Government finance and fiscal policy
In 1995 the government made a move towards deregulation of the economy. More recently it has followed up with earlier promises of privatization and exchange-rate reform. The two-tier exchange rate system was abolished by the government in January 1999 and the price of petrol was reduced by 20%; in May 1999 a bill was passed to pave the way for the privatization of major utilities. The country is now undergoing substantial economic reform under the new civilian administration, but is at a crossroads in its economic policies, facing a choice between further liberalization and greater reliance on the private sector, or remaining dependent on the public sector. By 2001 Nigeria’s wide-ranging privatization scheme was behind schedule, it had failed to reach agreed policy targets set with the IMF, and the IMF had expressed concerns over the expansionary 2001 budget. Opposition due to the loss of sources of patronage is considered to be an important factor in the slow pace of privatization.

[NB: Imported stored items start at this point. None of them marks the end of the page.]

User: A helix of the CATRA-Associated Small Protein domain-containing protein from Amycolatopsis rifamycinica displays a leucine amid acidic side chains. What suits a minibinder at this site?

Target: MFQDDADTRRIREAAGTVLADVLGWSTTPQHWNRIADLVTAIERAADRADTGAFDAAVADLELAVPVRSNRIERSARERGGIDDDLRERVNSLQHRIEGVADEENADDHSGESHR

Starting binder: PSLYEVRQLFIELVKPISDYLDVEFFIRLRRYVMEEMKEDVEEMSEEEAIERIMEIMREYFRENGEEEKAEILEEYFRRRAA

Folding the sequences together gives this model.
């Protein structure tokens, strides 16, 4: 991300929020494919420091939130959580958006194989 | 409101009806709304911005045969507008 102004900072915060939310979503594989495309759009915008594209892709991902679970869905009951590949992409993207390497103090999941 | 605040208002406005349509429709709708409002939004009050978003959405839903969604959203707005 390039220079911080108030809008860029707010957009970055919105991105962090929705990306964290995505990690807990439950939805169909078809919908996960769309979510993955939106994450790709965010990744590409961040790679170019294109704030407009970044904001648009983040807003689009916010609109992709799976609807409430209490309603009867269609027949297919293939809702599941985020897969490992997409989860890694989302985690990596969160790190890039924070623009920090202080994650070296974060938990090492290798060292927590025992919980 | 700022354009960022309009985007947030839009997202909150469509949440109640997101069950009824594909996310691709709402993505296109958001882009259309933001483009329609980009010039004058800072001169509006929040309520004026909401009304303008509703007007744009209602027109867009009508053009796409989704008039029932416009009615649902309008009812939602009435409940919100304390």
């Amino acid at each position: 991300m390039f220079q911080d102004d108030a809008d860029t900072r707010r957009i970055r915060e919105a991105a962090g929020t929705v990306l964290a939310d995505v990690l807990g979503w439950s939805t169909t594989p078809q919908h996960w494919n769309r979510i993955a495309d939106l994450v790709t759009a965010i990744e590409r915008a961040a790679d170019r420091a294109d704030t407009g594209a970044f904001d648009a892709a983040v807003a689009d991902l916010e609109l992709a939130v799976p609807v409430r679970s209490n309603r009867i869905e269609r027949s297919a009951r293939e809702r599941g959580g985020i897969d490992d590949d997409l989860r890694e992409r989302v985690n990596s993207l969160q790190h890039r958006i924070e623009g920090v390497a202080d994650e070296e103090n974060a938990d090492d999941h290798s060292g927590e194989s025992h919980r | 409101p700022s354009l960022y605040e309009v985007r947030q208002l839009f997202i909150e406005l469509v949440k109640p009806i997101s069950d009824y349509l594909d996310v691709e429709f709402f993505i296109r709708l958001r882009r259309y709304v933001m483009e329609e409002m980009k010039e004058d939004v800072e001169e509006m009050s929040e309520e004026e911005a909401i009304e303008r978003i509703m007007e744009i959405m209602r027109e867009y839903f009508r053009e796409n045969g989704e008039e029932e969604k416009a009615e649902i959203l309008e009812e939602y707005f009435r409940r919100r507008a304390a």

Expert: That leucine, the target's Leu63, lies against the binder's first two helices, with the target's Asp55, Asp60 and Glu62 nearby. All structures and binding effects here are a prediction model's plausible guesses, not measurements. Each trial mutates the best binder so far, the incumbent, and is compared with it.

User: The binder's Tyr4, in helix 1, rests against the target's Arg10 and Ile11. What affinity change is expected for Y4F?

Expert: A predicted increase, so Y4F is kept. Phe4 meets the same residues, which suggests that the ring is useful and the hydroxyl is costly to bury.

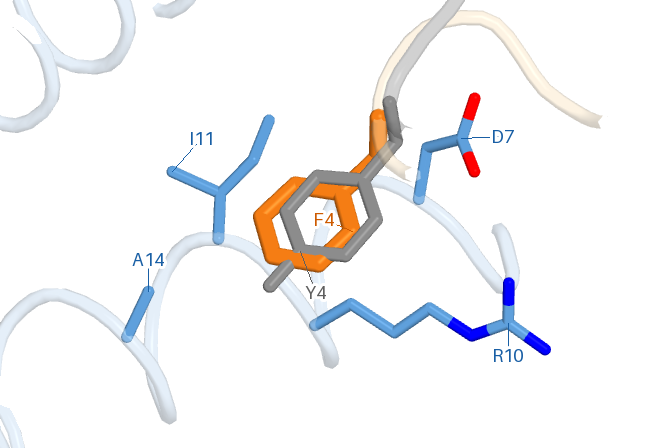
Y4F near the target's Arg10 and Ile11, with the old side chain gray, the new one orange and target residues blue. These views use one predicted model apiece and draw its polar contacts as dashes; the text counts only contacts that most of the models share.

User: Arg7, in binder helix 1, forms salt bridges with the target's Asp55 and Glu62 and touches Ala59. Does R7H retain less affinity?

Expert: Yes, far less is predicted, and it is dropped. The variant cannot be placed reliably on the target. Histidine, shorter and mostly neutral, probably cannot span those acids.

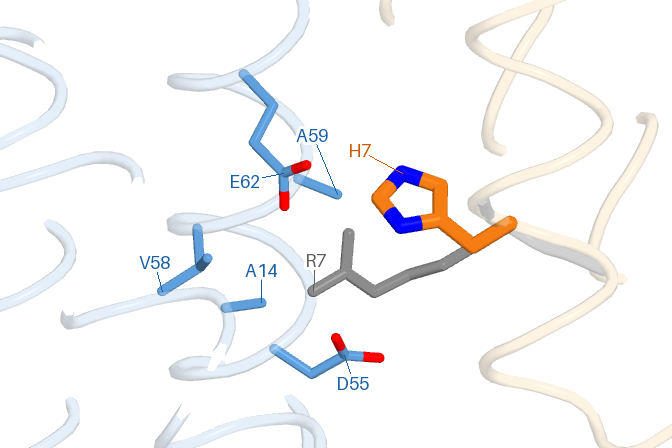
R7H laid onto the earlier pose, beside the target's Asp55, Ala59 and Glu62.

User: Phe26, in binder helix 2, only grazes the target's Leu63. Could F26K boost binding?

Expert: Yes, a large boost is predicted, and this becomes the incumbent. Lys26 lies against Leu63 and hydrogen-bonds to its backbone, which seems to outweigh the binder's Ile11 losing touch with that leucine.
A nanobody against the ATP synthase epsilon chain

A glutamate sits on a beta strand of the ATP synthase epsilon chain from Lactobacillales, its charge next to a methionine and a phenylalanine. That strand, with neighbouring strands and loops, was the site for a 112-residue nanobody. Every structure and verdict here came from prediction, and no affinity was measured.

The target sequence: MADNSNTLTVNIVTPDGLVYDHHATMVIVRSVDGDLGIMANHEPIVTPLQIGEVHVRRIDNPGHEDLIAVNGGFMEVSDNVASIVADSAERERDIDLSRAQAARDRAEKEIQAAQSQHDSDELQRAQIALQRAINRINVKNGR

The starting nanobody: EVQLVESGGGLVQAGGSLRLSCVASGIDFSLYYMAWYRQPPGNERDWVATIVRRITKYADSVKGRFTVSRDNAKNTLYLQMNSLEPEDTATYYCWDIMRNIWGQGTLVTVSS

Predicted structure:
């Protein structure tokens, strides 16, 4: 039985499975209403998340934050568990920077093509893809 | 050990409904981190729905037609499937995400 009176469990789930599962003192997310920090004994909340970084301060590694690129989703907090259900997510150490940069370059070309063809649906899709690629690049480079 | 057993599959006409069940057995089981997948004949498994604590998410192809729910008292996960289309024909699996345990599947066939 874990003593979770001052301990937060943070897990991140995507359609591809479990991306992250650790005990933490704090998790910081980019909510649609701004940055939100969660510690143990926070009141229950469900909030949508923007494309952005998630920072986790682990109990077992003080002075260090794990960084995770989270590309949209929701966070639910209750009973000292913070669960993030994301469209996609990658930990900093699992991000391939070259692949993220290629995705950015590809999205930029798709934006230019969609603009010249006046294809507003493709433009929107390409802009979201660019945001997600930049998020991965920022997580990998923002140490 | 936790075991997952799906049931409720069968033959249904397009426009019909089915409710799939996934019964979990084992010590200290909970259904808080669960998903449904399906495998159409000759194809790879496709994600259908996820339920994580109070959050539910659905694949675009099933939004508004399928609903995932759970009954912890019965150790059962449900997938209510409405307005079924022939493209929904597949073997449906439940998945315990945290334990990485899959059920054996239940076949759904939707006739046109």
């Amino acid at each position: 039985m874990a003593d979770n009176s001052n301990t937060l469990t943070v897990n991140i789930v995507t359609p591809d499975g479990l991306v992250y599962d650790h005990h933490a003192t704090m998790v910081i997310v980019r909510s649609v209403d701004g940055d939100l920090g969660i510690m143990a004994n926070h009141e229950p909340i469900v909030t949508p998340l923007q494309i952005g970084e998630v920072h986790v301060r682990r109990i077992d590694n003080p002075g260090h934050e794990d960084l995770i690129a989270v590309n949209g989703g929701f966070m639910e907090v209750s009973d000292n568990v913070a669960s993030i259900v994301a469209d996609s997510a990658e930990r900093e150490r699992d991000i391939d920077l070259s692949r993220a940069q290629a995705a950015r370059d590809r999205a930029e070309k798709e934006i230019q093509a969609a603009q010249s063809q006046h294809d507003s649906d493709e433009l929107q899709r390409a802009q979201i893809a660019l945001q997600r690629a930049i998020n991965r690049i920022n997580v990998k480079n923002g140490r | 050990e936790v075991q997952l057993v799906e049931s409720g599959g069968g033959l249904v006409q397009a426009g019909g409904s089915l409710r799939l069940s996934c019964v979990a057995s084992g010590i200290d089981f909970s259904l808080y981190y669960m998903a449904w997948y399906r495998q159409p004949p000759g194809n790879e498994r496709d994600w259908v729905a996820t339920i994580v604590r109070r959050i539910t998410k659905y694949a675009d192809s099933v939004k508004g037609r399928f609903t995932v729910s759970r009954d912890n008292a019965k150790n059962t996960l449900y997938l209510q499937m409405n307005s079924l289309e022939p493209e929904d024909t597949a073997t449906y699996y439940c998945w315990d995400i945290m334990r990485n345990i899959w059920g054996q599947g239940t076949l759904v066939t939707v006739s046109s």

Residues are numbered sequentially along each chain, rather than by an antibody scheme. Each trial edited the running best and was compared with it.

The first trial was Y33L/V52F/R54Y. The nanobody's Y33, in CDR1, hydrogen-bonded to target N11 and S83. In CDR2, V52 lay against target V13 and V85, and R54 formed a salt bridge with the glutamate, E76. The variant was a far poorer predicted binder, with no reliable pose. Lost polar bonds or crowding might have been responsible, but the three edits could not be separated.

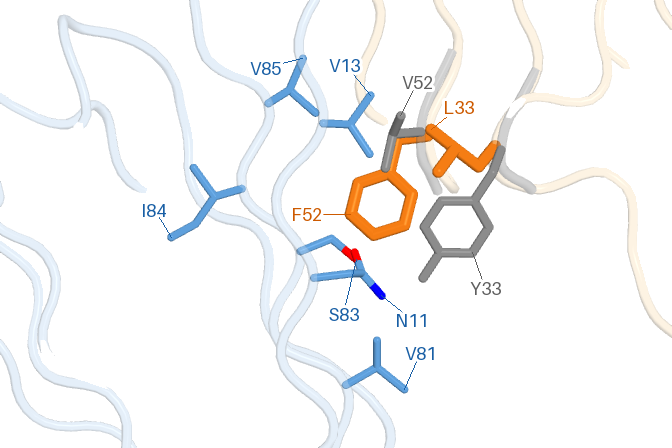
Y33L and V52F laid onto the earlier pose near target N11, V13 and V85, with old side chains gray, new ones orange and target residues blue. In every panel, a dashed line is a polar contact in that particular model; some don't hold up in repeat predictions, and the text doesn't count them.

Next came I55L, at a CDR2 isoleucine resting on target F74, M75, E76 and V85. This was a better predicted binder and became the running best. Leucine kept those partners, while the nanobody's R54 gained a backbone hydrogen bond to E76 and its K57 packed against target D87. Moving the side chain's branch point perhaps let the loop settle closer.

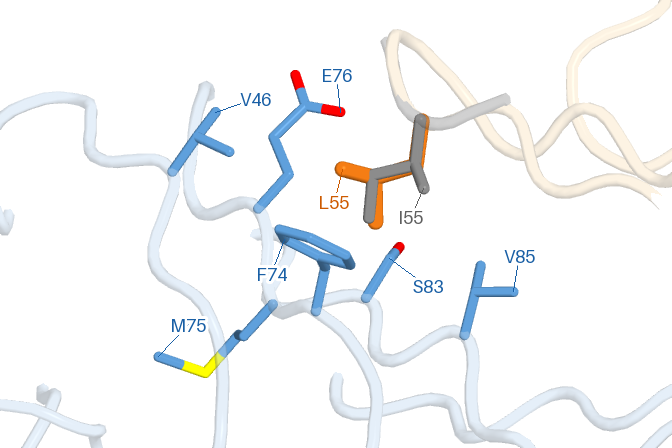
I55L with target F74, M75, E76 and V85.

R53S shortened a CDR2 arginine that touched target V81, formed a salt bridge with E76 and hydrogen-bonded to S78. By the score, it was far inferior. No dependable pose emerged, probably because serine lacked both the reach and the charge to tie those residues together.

In January 2001, the government announced a new poverty reduction programme the Poverty Eradication Scheme to which US$231m was allocated. The existing Poverty Alleviation Programme introduced in 2000 had fallen far short of its aim to create a total of 200,000 new jobs.
Foreign Aid and Donors
Nigeria has a major debt problem – at the end-1997 it stood at $28.5bn, representing 76% of GNP and 157% of annual export earnings; at the end of March 2001 the IMF estimated debt to have reached US$32,3bn. As part of external debt management, there was a major clampdown on the issue of new foreign loans by government ministries. By December 2000, foreign reserves had reached US$9.26bn, representing seven months of import cover. By June 2008, Nigeria’s external reserves, which soared to $54 billion in November 2008, had declined to $43.46 billion. The decline arose from the current global economic meltdown, phenomenal drop in the price of crude oil and supply disruptions from the activities of militants in the Niger Delta region.
During the course of 2000 the Paris Club agreed to reschedule US$23.4bn of Nigeria’s debt, with effect from April 2001, on condition that the government keeps to its agreed IMF reform programme, resulting in the major breakthrough in debt cancellation in 2005.
The Department of International Development (DfID) is responsible for the delivery of UK bilateral assistance to Nigeria. Nigeria is the ninth largest recipient of British bilateral aid, and has thus received relatively little assistance from Britain, compared to the average of sub-Saharan Africa. DfID programme in Nigeria was worth £35 million in 2003/2004, reaching £100 million in 2007/2008 and substantially to £120 million in 2009/2010. This is directed at three main themes: governance, including transparency and accountability; non-oil growth in trade and agriculture; service delivery, particularly for health and education services. Other major aid donors include the USA, the EU, Japan and China.